* _Problem to solve_
Produce the records below again, word for word, but stop after the line that contains "The starting design".

Segment Start: Records supplied

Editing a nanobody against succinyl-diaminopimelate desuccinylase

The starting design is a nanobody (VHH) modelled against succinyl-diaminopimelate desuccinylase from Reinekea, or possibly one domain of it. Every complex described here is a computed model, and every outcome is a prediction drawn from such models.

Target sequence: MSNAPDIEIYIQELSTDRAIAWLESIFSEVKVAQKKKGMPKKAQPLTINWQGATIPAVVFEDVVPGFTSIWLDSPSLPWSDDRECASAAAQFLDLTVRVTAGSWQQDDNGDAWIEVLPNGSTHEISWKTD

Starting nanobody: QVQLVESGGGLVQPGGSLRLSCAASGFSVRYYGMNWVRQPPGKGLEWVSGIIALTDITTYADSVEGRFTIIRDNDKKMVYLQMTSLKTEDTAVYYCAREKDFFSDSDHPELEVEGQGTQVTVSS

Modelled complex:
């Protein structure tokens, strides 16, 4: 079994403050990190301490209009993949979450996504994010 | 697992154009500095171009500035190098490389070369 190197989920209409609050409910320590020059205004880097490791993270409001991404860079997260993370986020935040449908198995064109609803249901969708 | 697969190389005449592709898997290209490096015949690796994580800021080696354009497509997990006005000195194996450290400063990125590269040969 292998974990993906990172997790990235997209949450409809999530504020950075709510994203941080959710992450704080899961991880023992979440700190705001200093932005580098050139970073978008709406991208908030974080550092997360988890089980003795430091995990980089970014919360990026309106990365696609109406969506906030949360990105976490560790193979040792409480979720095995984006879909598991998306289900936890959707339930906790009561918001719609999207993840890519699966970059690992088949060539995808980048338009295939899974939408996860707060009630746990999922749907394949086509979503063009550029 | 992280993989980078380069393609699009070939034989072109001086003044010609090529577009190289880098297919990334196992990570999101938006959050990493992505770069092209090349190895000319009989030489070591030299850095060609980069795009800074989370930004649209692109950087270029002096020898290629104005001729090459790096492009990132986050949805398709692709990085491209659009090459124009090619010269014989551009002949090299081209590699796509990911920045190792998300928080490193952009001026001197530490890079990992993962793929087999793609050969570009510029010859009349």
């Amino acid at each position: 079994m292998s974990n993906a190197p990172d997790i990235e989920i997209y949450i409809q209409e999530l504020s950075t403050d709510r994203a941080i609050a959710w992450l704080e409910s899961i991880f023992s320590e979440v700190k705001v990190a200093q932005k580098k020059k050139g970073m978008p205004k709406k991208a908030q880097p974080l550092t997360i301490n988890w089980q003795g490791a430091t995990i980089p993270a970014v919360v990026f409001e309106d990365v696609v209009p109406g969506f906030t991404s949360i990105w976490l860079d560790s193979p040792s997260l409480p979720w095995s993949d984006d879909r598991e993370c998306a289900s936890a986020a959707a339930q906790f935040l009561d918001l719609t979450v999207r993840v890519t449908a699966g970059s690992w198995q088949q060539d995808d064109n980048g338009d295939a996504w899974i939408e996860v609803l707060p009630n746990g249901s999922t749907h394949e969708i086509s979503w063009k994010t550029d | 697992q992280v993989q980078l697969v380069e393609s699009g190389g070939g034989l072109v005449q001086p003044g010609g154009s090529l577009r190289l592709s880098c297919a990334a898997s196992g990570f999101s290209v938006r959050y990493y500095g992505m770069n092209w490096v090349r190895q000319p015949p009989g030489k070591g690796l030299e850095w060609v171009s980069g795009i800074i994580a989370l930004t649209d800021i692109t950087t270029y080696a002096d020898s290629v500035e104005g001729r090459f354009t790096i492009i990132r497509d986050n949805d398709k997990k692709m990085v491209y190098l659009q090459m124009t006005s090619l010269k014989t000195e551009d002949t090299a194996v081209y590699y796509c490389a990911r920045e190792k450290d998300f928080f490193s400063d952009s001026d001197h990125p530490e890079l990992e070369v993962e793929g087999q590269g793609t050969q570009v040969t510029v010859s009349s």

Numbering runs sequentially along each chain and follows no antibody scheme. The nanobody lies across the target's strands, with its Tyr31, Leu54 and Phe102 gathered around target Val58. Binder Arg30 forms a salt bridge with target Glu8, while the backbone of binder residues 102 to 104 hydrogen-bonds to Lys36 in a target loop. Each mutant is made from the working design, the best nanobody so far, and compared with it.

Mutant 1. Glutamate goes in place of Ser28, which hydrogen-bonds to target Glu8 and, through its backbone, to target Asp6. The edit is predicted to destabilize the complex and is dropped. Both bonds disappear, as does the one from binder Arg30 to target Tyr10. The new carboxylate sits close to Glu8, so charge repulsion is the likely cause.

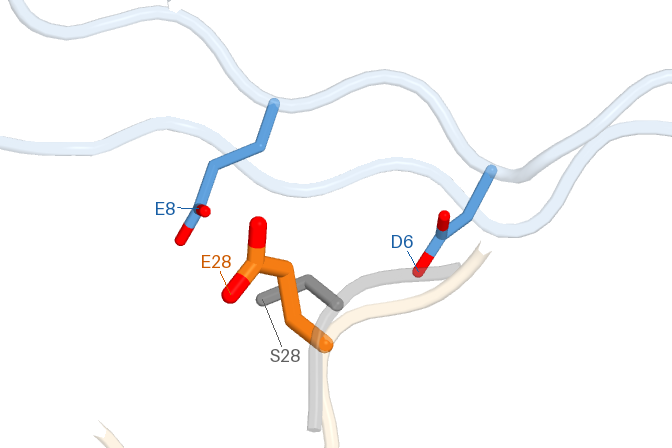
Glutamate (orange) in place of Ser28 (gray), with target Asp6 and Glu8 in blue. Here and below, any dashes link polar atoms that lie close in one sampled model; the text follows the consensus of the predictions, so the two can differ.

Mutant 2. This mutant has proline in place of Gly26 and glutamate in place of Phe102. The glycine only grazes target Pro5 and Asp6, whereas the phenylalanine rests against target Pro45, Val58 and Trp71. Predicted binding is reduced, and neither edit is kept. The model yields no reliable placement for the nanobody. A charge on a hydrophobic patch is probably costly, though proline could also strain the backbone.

Segment End: Records supplied

* _Result for this exercise_
Editing a nanobody against succinyl-diaminopimelate desuccinylase

The starting design is a nanobody (VHH) modelled against succinyl-diaminopimelate desuccinylase from Reinekea, or possibly one domain of it. Every complex described here is a computed model, and every outcome is a prediction drawn from such models.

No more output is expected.